Russian 875 Silver — The 84-Zolotnik Standard in Modern Terms
Russian 875 Silver — The 84-Zolotnik Standard in Modern Terms
An 87.5% silver hallmark with continuity from the Imperial period through the Soviet era and into present-day Russian assay practice
Russian 875 silver is silver of 87.5 percent fineness — 875 parts per thousand pure — and the standard is one of the principal hallmarks recognised in the Russian Federation today. The standard has direct continuity with the Imperial-era 84 zolotnik mark used from the eighteenth century onward, where the zolotnik was a Russian unit of mass equal to 1/96 of the Russian pound, giving 84 zolotniks of pure silver in a 96-zolotnik (one pound) alloy a fineness of 87.5 percent. The 875 standard accompanied the conversion from zolotnik to metric reckoning under the Soviet hallmarking regulations of 1927 and remains in use in Russia for traditional and contemporary silverwork.
Historical continuity — 84 zolotnik to 875
Imperial Russian silver was assayed in zolotnik units, with the principal standards being 84, 88, and 91 zolotniks, corresponding to fineness of 875, 916, and 947 parts per thousand respectively. The 84 zolotnik standard was the most common, particularly for tableware, ecclesiastical objects, and jewellery; the higher 88 and 91 standards were reserved for finer presentation work and certain categories of religious silver. With the introduction of the metric system to Russian assay in 1927, the zolotnik numerals were replaced by their decimal equivalents, and 84 became 875.
Marks and authentication
A piece of modern Russian 875 silver bears the numeric fineness 875, the kokoshnik state assay device — a woman's profile in traditional Russian headdress, adopted as the Soviet and post-Soviet hallmark in 1958 — and a regional assay office code.

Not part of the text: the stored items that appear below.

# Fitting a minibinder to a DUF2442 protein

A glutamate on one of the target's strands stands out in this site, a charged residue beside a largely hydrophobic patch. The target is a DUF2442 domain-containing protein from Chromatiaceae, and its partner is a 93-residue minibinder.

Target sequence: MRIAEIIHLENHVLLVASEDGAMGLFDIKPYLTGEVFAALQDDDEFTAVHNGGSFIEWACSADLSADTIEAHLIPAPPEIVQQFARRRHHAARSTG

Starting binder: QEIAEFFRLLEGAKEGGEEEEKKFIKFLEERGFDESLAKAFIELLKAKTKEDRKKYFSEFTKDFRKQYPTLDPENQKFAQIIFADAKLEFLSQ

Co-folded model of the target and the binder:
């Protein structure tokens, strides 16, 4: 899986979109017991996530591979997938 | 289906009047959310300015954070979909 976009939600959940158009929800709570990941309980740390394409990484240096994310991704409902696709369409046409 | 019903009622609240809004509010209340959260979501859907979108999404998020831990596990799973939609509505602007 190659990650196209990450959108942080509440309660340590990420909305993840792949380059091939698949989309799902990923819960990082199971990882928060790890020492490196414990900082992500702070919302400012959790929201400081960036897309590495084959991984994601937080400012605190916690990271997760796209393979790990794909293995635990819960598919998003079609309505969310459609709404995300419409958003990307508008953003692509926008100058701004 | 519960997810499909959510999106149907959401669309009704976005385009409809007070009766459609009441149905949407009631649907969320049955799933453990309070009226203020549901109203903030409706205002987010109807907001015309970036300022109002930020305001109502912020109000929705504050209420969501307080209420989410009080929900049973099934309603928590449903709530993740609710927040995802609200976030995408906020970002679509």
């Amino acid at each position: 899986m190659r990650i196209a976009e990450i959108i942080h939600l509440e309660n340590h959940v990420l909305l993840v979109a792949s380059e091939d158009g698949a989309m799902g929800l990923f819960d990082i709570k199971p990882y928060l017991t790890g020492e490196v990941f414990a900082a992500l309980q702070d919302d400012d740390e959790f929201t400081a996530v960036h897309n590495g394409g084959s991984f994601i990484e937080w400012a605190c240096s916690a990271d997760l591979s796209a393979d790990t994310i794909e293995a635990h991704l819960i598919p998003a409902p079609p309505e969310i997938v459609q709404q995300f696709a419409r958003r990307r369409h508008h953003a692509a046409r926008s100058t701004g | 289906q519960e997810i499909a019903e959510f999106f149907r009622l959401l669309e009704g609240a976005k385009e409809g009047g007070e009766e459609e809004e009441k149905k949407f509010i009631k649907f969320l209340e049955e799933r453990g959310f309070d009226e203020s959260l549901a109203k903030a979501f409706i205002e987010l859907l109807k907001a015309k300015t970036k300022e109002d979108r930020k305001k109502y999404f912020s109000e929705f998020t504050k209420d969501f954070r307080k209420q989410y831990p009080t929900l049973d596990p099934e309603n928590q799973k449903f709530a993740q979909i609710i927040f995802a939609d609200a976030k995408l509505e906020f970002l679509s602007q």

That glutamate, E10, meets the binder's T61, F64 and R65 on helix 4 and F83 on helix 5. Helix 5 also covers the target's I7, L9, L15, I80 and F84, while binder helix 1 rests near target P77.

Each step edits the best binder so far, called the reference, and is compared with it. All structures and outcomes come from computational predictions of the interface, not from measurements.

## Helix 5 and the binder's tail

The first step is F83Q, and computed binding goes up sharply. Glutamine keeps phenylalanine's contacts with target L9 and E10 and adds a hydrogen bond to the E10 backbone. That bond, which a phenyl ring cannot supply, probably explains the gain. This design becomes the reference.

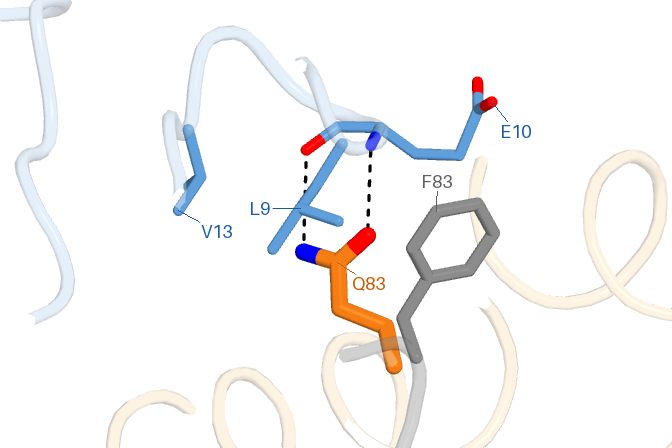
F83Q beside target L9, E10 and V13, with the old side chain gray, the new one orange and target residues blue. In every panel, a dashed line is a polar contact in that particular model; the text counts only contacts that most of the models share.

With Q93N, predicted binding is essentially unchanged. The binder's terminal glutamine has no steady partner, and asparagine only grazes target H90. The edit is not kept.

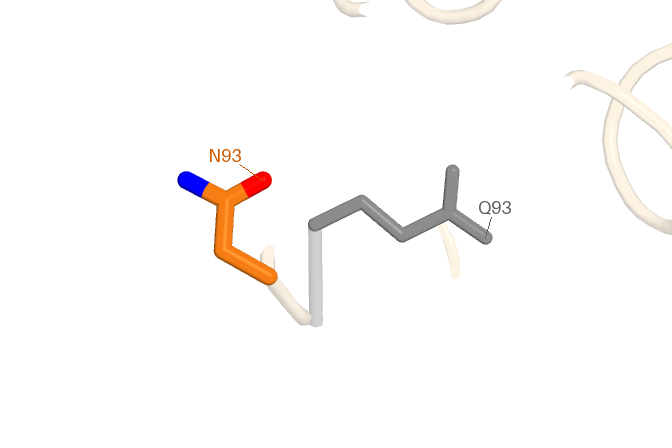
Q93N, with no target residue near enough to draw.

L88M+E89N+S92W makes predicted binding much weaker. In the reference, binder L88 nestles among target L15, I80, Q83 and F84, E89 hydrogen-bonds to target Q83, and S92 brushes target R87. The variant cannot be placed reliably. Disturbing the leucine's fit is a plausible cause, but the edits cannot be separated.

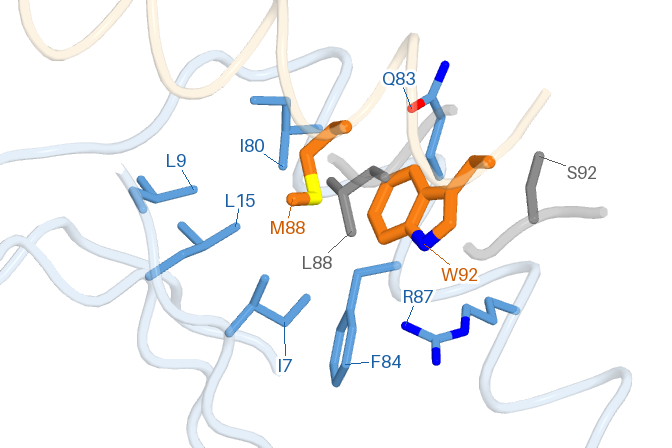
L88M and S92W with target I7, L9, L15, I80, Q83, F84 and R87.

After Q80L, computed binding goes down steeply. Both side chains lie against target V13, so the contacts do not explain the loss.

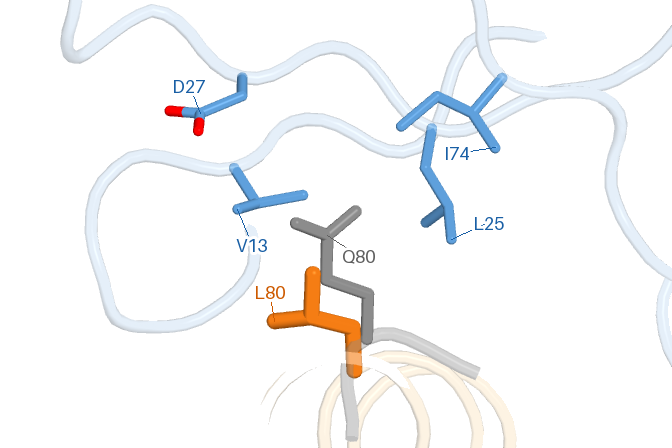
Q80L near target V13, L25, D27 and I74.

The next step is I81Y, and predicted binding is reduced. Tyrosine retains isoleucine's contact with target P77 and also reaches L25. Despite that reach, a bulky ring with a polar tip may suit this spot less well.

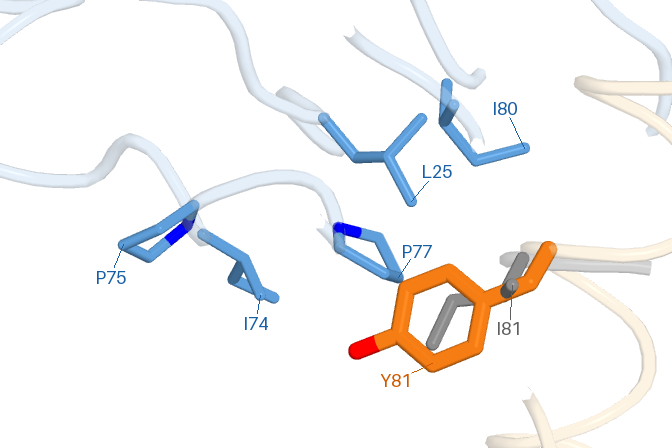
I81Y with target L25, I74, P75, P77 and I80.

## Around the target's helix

Imperial-era pieces show the older system: the numeric 84 zolotnik mark, the assay master's mark with date, the city mark (the trident of St Petersburg, the helmeted minerva of Moscow, and so on), and the maker's mark. Soviet-period 875 pieces show a transitional kokoshnik that replaced the earlier hammer-and-sickle assay mark in use from the late 1920s through 1958.
Comparison with sterling
Sterling silver as defined in the British and American trade is 92.5 percent pure (mark 925), making sterling slightly higher than the Russian 875 standard. The lower Russian fineness produces a marginally harder alloy more tolerant of work hardening and chasing, and the difference is essentially imperceptible in finished pieces. Russian 875 silver was the standard for the great Imperial-period workshops — Fabergé, Khlebnikov, Sazikov, Ovchinnikov — and the standard's slight softness compared to higher-fineness alloys was apparently no impediment to the technical excellence of nineteenth-century Russian silver work.
In the trade
For dealers handling Russian silver, the relationship between 84-zolotnik Imperial pieces, transitional Soviet 875 pieces, and modern Russian 875 work is a basic point of competence. Authentication of Imperial-period silver requires reference to the published assay master and city mark catalogues; Soviet and modern pieces are easier to read but still benefit from familiarity with the regional assay codes. Russian 875 silver of any era is fully marketable in the international trade as silver, and antique Imperial-period work commands prices well above the bullion content on the basis of maker, design, and condition.